Peace and self-love be, with you, Bedbug.
 
Does anyone else feel like this? It is almost like I have two levels of PTSD: one from the original trauma and one from the moment that trauma was recalled.

I had the very same thing happen just two weeks ago. After Therapy I had flashbacks of being traumatised 3 to six months after the event. I could remember the flashbacks for what felt like the first time and made me feel that not only was I re-living the event but was also reliving the trauma.

I think it is possible to forget the flashbacks of the original trauma especially if it occurred at a young age as it is far to scary and complex for the psych to understand at the time. In fact I remember forgetting the PTSD now as when I came out of these states I can now remember the feeling of confusion, fright and disorientation but felt that they didn't happen at the time. I didn't really know what was going on at the time.

Only 22 years later am I able to understand these scary moments of my life that were long forgotten. I said to my therapist that remembering the PTSD was in some ways more scary than remembering the abuse. Its like a double whammy of PTSD but the therapist sad that it is very normal to feel in shock remembering these type of events and for it to be current PTSD symptoms they would need to be present in months time to come.

In other words that moment you experienced whilst re-living your PTSD will be present in time to come with its severity present and along with other symptoms of PTSD.

I also feel that My original PTSD has never really gone away as such.

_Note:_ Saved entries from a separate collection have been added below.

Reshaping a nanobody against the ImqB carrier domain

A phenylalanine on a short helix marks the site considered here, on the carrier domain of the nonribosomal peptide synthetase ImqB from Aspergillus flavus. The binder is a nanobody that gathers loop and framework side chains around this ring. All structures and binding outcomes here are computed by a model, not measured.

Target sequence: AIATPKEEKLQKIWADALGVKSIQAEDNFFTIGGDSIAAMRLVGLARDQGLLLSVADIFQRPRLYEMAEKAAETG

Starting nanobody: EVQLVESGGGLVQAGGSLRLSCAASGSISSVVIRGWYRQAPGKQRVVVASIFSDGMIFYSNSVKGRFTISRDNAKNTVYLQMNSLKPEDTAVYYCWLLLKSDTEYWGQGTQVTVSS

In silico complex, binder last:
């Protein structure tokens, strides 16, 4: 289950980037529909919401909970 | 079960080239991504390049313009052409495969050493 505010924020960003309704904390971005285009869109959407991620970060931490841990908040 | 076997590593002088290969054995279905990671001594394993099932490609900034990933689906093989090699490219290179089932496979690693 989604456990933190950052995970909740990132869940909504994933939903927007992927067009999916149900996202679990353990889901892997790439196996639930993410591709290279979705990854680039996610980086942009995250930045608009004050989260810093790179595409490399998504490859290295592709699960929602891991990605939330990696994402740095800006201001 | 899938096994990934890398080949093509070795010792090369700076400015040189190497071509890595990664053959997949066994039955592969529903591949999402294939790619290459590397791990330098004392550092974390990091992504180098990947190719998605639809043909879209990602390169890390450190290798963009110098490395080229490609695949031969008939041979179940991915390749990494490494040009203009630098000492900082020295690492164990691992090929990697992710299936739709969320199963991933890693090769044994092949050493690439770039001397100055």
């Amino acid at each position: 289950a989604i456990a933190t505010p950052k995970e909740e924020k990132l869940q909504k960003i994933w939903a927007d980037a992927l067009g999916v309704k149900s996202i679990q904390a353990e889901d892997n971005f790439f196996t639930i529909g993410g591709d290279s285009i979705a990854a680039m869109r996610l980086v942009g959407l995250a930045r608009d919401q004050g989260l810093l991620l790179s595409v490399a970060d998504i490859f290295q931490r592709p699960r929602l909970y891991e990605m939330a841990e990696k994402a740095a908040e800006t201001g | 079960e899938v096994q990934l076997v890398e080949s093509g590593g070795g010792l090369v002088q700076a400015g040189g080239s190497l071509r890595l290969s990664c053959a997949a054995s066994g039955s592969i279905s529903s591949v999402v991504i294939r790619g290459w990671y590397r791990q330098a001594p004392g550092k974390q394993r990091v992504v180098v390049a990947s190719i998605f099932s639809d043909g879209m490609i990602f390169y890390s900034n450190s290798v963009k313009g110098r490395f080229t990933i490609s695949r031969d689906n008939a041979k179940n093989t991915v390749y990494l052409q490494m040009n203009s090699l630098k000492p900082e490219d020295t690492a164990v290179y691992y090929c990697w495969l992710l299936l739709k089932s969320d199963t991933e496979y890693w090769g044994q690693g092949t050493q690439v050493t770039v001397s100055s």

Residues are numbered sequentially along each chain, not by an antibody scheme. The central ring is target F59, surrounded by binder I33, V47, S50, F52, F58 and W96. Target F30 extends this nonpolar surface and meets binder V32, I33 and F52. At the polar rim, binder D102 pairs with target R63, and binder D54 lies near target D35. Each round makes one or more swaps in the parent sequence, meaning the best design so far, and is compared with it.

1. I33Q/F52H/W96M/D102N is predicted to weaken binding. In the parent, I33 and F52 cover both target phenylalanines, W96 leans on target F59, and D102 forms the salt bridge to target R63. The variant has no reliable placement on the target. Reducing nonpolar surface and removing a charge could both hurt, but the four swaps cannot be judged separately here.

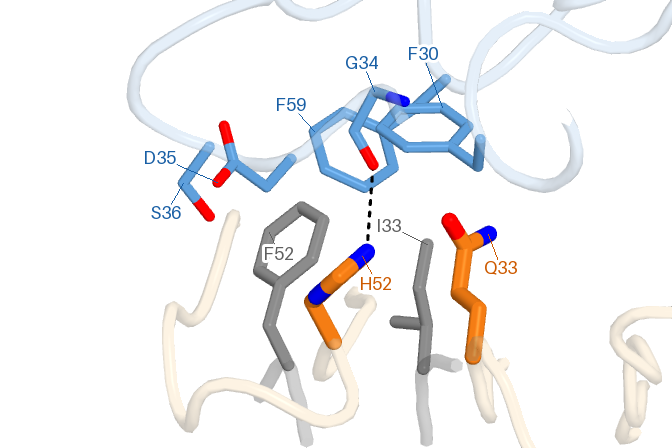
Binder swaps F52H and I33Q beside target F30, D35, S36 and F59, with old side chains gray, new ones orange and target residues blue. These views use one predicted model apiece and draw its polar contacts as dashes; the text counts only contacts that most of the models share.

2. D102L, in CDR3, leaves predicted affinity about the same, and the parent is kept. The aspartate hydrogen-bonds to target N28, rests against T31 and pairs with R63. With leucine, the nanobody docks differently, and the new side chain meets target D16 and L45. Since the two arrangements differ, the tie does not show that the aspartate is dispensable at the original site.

More it manifested into physiological trauma which has effected my continually. Because my memories were repressed so was the PTSD but the feelings I felt during the abuse and trauma were surfacing in my emotions and these were triggered by events. But because I could not remember the abuse at the time I was just left not knowing why I was having these floods of emotions at various points in my life. Now I have my memories I can put the pieces together and make sense of this in a way.